- Directed by: David Caesar
- Written by: David Caesar
- Produced by: Vincent Sheehan
- Starring: Michael Dorman Emily Barclay Ben Mendelsohn Gyton Grantley William McInnes Anthony Hayes Andrew S. Gilbert
- Cinematography: Hugh Miller
- Edited by: Mark Perry
- Music by: Paul Healy
- Production companies: Screen Australia The New South Wales Film & Television Office
- Distributed by: Transmission Films
- Release date: 8 June 2009;
- Running time: 90 minutes
- Country: Australia
- Language: English
- Budget: A$5 million

= Prime Mover (film) =

Prime Mover is a 2009 Australian romantic crime film which stars Michael Dorman, Emily Barclay, Ben Mendelsohn, Gyton Grantley, William McInnes, Anthony Hayes and Andrew S. Gilbert. It is directed by acclaimed film and television director David Caesar of Mullet and Dirty Deeds fame, in which he also worked with McInnes, Mendelsohn and Gilbert.
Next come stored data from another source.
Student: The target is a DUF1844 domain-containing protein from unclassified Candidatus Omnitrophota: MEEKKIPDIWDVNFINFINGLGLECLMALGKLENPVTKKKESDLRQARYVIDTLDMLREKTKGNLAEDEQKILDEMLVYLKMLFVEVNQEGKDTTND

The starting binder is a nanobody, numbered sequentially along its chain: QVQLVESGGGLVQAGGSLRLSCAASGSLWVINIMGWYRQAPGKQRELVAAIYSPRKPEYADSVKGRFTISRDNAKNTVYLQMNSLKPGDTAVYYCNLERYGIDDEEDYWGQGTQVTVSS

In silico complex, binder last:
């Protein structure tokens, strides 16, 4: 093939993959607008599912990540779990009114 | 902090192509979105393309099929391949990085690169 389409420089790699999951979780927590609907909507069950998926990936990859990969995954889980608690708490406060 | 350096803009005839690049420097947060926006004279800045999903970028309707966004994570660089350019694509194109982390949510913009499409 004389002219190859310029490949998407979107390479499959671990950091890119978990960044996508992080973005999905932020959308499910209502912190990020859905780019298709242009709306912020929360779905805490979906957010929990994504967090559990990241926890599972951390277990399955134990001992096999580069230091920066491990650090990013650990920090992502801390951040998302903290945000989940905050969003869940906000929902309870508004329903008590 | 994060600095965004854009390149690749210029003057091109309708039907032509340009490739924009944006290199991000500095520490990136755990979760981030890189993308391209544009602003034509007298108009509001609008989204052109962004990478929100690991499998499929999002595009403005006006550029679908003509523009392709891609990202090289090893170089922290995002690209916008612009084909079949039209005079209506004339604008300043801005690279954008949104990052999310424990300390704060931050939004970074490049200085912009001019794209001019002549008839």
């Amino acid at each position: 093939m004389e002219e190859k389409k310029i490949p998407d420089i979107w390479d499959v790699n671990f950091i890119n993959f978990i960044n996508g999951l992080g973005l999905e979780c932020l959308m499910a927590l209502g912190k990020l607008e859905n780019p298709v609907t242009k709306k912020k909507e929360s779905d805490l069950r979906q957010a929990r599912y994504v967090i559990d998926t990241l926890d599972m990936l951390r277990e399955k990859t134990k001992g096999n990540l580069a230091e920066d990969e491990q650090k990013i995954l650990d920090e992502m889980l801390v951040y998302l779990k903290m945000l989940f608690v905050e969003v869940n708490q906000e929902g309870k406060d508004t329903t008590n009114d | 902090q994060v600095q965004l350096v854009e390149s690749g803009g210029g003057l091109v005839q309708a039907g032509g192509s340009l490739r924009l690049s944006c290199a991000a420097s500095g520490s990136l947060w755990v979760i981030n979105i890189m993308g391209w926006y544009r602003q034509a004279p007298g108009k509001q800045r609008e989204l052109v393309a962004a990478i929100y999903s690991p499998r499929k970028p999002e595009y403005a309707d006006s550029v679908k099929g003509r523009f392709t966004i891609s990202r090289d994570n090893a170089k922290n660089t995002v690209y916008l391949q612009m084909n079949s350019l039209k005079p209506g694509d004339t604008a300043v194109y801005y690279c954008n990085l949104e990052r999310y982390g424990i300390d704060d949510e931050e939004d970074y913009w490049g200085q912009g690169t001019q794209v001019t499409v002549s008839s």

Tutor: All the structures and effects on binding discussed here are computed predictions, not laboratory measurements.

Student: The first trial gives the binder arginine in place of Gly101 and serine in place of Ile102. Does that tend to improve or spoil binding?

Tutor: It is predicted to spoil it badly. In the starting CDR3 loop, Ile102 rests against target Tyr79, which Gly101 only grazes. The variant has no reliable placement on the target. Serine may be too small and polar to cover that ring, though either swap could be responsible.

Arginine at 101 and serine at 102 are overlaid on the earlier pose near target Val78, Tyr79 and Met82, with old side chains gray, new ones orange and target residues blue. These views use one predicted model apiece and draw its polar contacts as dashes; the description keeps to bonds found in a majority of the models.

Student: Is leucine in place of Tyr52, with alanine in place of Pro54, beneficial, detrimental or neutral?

The film was released to European audiences in Germany on 8 February 2009 and in Australia on 8 June 2009.

==Cast==

- Michael Dorman as Thomas
- Emily Barclay as Melissa / Calendar girl
- Ben Mendelsohn as Johnnie
- Gyton Grantley as Repo Man #1
- William McInnes as Phil
- Anthony Hayes as Salesman / Mechanic - Business Man / Foreman
- Andrew S. Gilbert as Thomas' dad
- Anni Finsterer as Thomas' mum

== Production ==

David Caesar first wrote the script in 1983. The Australian Film Commission had provided Caesar money to research the script in Alice Springs and offered him $1 million to make the movie but Caesar felt that he needed $2 million. In the late 1980s he almost got the film funded through the Film Finance Corporation but was unable and instead made Greenkeeper.

== Box office ==
Prime Mover grossed $52,119 at the box office in Australia.